April 7, 2010
Title: The Role of Intermediate Shape Priors in Perceptual Grouping and Image
Abstract: Perceptual grouping played a prominent role in support of early object recognition systems, which typically took an input image and a database of shape models and identified which of the models was visible in the image. When the database was large, local features were not sufficiently distinctive to prune down the space of models to a manageable number that could be verified. However, when causally related shape features were grouped, using intermediate-level shape priors, e.g., cotermination, symmetry, and compactness, they formed effective shape indices and allowed databases to grow in size. In recent years, the recognition (categorization) community has focused on the object detection problem, in which the input image is searched for a specific target object. Since indexing is not required to select the target model, perceptual grouping is not required to construct a discriminative shape index; the existence of a much stronger object-level shape prior precludes the need for a weaker intermediate-level shape prior. As a result, perceptual grouping activity at our major conferences has diminished. However, there are clear signs that the recognition community is moving from appearance back to shape, and from detection back to unexpected object recognition. Shape-based perceptual grouping will play a critical role in facilitating this transition. But while causally related features must be grouped, they also need to be abstracted before they can be matched to categorical models. In this talk, I will describe our recent progress on the use of intermediate shape priors in segmenting, grouping, and abstracting shape features. Specifically, I will describe the use of compactness to segment an image into superpixels, the use of symmetry and non-accidental attachment to detect and group symmetric parts, the use of closure to separate figure from background, and the use of a vocabulary of simple shape models to group and abstract image contours.
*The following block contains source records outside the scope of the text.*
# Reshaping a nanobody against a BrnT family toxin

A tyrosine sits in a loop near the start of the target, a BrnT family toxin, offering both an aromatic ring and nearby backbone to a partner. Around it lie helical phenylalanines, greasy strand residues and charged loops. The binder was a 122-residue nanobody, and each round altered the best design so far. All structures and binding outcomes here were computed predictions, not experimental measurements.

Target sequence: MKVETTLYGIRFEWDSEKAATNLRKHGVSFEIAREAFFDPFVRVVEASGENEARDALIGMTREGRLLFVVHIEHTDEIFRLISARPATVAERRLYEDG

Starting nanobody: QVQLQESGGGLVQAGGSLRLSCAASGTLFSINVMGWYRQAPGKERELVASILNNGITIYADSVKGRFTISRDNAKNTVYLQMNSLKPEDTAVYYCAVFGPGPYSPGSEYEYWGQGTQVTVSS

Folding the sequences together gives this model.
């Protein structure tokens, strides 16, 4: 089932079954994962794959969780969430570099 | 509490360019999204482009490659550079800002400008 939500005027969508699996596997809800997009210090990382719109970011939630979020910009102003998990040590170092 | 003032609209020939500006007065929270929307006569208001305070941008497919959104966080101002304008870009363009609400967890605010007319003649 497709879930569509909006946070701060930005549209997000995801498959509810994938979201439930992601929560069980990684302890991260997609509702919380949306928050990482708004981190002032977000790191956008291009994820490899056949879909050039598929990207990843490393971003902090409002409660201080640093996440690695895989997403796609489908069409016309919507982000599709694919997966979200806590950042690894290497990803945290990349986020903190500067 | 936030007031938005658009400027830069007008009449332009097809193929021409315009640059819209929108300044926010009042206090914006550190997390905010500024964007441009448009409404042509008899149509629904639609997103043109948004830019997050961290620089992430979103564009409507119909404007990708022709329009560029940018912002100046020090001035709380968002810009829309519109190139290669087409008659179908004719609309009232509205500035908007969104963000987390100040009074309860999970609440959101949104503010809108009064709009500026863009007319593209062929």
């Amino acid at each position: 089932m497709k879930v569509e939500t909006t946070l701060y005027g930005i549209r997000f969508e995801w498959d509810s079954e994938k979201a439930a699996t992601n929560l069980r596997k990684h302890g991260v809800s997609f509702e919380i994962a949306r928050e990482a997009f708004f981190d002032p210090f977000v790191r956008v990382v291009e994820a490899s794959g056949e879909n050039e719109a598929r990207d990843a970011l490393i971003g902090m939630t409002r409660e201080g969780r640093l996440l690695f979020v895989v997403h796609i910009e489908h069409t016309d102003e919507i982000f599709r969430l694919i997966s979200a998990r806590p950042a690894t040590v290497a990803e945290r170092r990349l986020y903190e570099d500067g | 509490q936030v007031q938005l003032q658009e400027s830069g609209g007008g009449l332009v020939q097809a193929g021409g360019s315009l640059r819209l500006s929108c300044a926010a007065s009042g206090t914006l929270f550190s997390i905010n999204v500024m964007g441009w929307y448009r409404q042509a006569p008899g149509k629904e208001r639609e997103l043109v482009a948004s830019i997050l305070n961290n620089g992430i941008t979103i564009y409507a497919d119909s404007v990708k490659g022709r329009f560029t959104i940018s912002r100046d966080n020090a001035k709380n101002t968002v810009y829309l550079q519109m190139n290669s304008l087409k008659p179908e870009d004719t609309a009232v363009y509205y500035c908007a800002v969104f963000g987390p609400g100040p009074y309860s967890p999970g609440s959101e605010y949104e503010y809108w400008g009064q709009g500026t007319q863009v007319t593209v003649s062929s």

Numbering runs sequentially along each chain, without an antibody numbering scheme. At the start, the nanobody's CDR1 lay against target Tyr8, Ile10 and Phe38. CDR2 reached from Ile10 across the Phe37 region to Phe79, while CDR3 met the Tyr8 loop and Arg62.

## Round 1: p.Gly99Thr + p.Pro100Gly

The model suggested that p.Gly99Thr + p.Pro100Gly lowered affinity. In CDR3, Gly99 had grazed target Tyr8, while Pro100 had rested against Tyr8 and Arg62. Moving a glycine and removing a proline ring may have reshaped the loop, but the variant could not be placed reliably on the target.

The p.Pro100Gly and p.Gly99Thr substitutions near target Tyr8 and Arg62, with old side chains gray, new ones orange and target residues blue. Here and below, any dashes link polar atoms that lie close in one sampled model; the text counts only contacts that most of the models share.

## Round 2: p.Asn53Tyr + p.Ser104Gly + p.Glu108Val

Biography: Sven Dickinson received the BASc degree in Systems Design Engineering from the University of Waterloo, in 1983, and the MS and PhD degrees in Computer Science from the University of Maryland, in 1988 and 1991, respectively. He is currently Professor of Computer Science at the University of Toronto, where he has also served as Acting Chair (2008-2009), Vice-chair (2003-2006), and Associate Professor (2000-2007). From 1995-2000, he was an Assistant Professor of Computer Science at Rutgers University, where he also held a joint appointment in the Rutgers Center for Cognitive Science (RuCCS) and membership in the Center for Discrete Mathematics and Theoretical Computer Science (DIMACS). From 1994-1995, he was a Research Assistant Professor in the Rutgers Center for Cognitive Science, and from 1991-1994, a Research Associate at the Artificial Intelligence Laboratory, University of Toronto. He has held affiliations with the MIT Media Laboratory (Visiting Scientist, 1992-1994), the University of Toronto (Visiting Assistant Professor, 1994-1997), and the Computer Vision Laboratory of the Center for Automation Research at the University of Maryland (Assistant Research Scientist, 1993-1994, Visiting Assistant Professor, 1994-1997). Prior to his academic career, he worked in the computer vision industry, designing image processing systems for Grinnell Systems Inc., San Jose, CA, 1983-1984, and optical character recognition systems for DEST, Inc., Milpitas, CA, 1984-1985.
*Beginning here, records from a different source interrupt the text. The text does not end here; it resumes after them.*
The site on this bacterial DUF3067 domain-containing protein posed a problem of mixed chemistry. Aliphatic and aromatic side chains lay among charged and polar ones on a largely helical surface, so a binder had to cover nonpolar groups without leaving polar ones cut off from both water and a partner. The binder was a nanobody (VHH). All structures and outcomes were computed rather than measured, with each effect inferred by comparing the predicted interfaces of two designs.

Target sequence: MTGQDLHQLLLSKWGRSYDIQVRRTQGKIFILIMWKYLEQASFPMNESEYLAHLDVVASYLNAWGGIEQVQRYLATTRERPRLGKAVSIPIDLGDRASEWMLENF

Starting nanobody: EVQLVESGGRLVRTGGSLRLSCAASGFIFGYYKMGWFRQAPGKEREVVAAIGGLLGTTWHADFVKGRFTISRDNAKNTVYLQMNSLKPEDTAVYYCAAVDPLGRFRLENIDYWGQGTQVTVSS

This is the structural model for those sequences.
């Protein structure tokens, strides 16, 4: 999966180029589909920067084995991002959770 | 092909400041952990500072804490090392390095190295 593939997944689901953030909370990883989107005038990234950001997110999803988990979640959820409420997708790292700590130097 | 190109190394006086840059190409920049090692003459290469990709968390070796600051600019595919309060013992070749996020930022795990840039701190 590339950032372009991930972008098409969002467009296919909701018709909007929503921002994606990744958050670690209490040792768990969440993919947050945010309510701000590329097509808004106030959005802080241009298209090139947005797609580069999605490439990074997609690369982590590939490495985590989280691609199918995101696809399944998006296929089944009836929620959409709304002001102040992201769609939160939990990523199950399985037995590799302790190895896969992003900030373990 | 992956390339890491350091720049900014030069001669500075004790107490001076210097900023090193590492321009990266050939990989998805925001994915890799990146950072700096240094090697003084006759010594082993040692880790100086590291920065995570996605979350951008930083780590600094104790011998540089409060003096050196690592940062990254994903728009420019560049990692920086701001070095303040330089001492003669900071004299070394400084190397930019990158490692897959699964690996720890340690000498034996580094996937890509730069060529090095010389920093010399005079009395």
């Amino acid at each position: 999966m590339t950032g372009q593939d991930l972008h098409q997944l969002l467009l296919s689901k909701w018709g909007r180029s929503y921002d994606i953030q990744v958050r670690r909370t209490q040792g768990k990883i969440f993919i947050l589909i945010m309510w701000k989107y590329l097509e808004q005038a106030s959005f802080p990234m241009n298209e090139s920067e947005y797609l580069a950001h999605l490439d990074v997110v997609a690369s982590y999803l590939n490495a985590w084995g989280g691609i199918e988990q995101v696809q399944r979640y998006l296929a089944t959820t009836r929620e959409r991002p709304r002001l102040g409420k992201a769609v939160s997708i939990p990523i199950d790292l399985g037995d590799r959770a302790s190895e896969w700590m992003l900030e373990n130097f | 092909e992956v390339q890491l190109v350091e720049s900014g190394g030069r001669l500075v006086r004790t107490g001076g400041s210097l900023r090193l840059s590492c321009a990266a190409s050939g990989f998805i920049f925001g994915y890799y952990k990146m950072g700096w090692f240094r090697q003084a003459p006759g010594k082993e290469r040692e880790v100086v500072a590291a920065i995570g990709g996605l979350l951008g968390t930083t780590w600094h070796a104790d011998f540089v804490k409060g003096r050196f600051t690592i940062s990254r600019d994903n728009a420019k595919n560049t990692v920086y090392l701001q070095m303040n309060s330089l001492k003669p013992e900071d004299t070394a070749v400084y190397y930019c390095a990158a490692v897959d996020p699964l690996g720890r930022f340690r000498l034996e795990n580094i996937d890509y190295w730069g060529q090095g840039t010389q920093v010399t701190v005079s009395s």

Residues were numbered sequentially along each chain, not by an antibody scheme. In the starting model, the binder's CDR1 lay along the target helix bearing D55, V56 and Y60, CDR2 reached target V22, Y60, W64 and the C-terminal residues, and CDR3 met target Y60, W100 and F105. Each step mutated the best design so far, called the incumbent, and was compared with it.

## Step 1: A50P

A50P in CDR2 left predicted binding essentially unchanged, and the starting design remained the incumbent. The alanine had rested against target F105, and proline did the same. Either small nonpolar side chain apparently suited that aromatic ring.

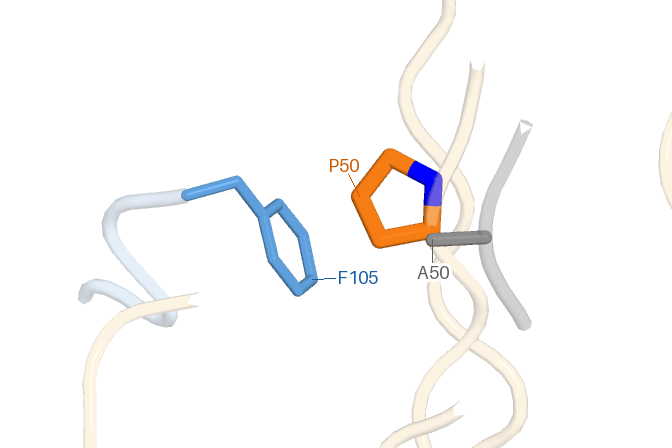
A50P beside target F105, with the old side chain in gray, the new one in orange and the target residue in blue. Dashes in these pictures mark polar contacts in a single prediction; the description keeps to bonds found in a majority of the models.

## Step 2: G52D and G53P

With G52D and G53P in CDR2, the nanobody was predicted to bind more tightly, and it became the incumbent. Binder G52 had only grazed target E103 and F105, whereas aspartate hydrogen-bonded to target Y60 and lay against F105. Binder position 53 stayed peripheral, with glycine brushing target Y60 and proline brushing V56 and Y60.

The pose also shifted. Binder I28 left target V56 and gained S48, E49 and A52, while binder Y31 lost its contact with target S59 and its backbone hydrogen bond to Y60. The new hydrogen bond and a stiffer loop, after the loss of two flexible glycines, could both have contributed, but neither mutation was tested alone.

Dr. Dickinson's research interests revolve around the problem of object recognition, in general, and generic object recognition, in particular. He has explored a multitude of generic shape representations, and their common representation as hierarchical graphs has led to his interest in inexact graph indexing and matching. His interest in shape representation and matching has also led to his research in perceptual grouping, object tracking, vision-based navigation, content-based image retrieval, and the use of language to guide perceptual grouping, object recognition, and motion analysis. One of the focal points of his research is the problem of image abstraction, which he believes is critical in bridging the representational gap between exemplar-based and generic object recognition. He has published over 100 papers on these topics in refereed journals, conferences, and edited collections. In 1996, he received the NSF CAREER award for his work in generic object recognition, and in 2002, received the Government of Ontario Premiere's Research Excellence Award (PREA), also for his work in generic object recognition. He was co-chair of the 1997, 1999, 2004, and 2007 IEEE International Workshops on Generic Object Recognition (or Object Categorization), which culminated in the interdisciplinary volume, Object Categorization: Computer and Human Vision Perspectives, in 2009. He co-chaired the DIMACS Workshop on Graph Theoretic Methods in Computer Vision in 1999, and co-chaired the First, Second, and Third International Workshops on Shape Perception in Human and Computer Vision, in 2008, 2009, and 2010, respectively. From 1998-2002, he served as Associate Editor of the IEEE Transactions on Pattern Analysis and Machine Intelligence, in which he also co-edited the Special Issue on Graph Algorithms and Computer Vision, which appeared in 2001. He currently serves as Associate Editor for the journals: International Journal of Computer Vision; Image and Vision Computing; Pattern Recognition Letters; IET Computer Vision; and the Journal of Electronic Imaging. He is also co-editor of the Synthesis Lectures on Computer Vision from Morgan & Claypool Publishers.